[Stored data entries]

>>

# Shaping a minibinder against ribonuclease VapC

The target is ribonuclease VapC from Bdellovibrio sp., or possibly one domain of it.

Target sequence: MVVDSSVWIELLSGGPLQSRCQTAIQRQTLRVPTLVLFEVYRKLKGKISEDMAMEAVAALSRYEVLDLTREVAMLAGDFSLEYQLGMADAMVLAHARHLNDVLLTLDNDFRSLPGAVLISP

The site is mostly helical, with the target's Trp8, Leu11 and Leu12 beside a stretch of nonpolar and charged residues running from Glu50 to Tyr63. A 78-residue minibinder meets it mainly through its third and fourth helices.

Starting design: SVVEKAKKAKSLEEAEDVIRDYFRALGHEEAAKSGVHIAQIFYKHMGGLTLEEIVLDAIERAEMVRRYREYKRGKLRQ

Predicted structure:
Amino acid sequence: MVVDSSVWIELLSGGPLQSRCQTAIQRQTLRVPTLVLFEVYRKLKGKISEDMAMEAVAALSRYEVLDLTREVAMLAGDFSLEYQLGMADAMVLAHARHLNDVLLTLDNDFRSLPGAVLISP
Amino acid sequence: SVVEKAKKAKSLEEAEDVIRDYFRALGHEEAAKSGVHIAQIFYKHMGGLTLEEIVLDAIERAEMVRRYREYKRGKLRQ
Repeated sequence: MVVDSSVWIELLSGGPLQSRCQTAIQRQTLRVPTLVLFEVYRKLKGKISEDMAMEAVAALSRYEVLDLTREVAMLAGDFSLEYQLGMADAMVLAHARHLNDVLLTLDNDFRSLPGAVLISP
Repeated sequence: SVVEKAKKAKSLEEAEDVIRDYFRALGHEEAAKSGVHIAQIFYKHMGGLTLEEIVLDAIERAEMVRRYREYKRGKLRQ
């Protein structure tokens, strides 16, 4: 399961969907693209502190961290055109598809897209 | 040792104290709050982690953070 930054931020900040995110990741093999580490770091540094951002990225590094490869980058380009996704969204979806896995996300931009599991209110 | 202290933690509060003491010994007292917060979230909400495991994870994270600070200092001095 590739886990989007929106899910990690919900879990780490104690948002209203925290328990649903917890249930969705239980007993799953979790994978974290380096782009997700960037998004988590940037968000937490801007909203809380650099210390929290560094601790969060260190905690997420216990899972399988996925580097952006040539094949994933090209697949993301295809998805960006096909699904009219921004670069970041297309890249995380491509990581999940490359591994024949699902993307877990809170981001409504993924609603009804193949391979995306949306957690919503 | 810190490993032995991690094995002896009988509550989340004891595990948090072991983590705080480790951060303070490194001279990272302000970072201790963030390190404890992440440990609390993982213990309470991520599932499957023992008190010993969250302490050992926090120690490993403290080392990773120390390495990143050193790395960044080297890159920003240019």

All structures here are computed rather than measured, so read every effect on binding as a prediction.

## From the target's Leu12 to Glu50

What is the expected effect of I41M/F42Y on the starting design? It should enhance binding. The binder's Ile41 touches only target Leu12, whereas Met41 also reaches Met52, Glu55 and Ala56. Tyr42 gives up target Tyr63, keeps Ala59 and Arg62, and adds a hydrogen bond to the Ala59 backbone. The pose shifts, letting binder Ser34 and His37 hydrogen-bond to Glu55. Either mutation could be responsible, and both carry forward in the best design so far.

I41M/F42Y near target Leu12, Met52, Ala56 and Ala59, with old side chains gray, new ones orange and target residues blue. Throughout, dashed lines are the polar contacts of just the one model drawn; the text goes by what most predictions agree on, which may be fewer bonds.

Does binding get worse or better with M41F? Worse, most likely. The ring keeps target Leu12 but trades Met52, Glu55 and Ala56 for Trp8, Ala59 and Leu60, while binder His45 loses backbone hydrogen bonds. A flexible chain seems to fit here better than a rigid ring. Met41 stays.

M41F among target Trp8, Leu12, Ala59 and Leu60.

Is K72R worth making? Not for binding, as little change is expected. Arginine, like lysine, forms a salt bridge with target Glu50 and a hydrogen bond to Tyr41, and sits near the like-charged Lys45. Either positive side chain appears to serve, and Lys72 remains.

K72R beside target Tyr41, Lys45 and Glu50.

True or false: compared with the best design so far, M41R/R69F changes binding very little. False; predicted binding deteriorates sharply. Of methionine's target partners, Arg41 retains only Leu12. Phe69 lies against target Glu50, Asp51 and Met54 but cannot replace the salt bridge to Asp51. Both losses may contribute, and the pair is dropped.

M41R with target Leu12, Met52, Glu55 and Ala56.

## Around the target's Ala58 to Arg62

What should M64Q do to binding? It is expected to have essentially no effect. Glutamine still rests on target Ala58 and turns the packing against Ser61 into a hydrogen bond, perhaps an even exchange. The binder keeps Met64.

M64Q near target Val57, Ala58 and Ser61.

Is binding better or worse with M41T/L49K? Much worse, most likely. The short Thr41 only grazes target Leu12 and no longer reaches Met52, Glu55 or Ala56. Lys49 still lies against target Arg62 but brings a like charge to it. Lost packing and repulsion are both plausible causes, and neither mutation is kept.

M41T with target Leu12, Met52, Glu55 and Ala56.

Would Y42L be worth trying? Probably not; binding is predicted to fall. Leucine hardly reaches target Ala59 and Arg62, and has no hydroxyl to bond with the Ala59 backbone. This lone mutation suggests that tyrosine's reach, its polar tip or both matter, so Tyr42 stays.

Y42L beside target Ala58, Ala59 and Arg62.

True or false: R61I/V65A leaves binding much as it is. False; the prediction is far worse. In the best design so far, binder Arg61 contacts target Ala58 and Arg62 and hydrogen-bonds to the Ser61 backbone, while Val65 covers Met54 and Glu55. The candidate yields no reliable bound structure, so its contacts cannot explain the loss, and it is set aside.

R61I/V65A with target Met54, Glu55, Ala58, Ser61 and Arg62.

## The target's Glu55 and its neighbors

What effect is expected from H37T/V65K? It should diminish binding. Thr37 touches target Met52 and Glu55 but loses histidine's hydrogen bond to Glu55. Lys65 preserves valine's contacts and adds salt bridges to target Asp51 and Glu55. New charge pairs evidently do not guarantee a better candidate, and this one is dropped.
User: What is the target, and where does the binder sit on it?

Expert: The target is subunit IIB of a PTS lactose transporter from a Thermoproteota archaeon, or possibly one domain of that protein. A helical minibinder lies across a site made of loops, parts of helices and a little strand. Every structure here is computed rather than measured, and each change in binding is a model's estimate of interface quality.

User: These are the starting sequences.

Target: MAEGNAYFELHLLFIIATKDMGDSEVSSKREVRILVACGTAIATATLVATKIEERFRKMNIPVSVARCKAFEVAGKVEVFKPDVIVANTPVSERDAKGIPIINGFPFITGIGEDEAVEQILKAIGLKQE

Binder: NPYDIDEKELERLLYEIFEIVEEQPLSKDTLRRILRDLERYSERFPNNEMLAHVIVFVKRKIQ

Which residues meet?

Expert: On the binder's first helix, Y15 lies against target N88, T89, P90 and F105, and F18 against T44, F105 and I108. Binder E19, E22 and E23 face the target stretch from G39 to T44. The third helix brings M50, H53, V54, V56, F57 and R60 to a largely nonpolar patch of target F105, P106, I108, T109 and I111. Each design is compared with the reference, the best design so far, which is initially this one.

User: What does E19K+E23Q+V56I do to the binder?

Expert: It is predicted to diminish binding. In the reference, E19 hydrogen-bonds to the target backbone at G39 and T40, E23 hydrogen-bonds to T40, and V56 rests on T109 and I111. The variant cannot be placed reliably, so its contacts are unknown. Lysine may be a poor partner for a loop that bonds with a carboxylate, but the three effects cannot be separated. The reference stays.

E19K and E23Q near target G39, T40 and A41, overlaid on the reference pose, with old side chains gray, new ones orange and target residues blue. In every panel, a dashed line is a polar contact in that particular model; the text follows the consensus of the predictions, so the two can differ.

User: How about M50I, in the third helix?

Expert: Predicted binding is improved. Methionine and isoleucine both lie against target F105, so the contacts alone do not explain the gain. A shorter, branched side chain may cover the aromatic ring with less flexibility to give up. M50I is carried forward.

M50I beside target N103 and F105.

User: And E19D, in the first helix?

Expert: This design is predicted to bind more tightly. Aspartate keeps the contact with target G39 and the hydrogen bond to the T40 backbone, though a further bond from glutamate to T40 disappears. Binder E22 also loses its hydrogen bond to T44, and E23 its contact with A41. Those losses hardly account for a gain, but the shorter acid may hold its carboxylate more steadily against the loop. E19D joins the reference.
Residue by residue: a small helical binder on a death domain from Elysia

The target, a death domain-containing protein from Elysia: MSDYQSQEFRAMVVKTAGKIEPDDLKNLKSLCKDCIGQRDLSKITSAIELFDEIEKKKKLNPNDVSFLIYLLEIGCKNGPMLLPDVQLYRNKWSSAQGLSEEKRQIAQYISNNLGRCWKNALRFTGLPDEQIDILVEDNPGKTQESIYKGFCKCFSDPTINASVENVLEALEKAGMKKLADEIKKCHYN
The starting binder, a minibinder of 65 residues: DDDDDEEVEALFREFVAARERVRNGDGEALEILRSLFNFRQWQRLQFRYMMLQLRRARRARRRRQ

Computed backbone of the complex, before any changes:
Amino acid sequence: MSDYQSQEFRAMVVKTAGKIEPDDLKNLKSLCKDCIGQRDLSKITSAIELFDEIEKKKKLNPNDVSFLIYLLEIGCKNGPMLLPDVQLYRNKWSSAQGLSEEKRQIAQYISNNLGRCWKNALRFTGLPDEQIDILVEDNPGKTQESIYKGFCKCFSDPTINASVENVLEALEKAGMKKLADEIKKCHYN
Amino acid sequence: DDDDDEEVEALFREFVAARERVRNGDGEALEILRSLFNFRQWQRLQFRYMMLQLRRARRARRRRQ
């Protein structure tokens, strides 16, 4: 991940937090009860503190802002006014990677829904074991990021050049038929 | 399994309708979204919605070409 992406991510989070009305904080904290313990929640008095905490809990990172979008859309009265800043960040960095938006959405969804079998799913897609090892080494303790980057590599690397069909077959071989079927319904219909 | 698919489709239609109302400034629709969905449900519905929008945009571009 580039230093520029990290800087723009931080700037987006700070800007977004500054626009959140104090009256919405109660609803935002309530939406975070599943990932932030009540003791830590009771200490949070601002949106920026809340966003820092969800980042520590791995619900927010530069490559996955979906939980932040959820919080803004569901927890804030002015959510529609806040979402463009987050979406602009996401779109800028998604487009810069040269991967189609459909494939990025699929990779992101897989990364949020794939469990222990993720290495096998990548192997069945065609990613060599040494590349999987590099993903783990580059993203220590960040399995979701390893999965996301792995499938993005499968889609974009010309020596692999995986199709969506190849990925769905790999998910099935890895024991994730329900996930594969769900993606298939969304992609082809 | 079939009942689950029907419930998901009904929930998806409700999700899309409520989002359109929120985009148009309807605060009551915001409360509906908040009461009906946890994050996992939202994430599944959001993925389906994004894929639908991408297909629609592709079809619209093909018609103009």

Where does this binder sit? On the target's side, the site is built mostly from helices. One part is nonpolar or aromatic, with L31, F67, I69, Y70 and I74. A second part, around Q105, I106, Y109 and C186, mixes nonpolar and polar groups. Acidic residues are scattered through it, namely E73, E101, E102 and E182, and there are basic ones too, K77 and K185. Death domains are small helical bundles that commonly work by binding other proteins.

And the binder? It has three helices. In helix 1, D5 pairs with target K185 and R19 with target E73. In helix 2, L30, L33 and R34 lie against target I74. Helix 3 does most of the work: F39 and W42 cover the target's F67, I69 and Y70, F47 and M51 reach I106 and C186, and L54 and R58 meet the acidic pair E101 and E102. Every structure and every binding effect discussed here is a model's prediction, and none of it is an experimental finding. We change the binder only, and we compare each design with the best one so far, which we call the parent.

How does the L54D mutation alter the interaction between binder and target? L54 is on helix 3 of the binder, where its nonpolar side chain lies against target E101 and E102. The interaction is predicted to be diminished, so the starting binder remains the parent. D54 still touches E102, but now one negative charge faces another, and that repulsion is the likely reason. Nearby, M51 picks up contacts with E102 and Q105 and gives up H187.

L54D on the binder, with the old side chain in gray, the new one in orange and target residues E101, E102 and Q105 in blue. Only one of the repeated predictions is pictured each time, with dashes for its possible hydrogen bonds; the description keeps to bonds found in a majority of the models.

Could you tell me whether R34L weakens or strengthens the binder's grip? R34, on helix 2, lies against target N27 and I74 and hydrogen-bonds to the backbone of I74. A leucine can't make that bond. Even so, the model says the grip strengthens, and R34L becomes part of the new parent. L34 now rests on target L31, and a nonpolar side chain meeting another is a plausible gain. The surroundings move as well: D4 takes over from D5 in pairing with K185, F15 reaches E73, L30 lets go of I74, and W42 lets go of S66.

<<

> ASSIGNMENT
Give back exactly the lines from the first line of the records through the line holding "The site is mostly", including both of those lines and leaving out all others.

> FINISHED EXERCISE
# Shaping a minibinder against ribonuclease VapC

The target is ribonuclease VapC from Bdellovibrio sp., or possibly one domain of it.

Target sequence: MVVDSSVWIELLSGGPLQSRCQTAIQRQTLRVPTLVLFEVYRKLKGKISEDMAMEAVAALSRYEVLDLTREVAMLAGDFSLEYQLGMADAMVLAHARHLNDVLLTLDNDFRSLPGAVLISP

The site is mostly helical, with the target's Trp8, Leu11 and Leu12 beside a stretch of nonpolar and charged residues running from Glu50 to Tyr63. A 78-residue minibinder meets it mainly through its third and fourth helices.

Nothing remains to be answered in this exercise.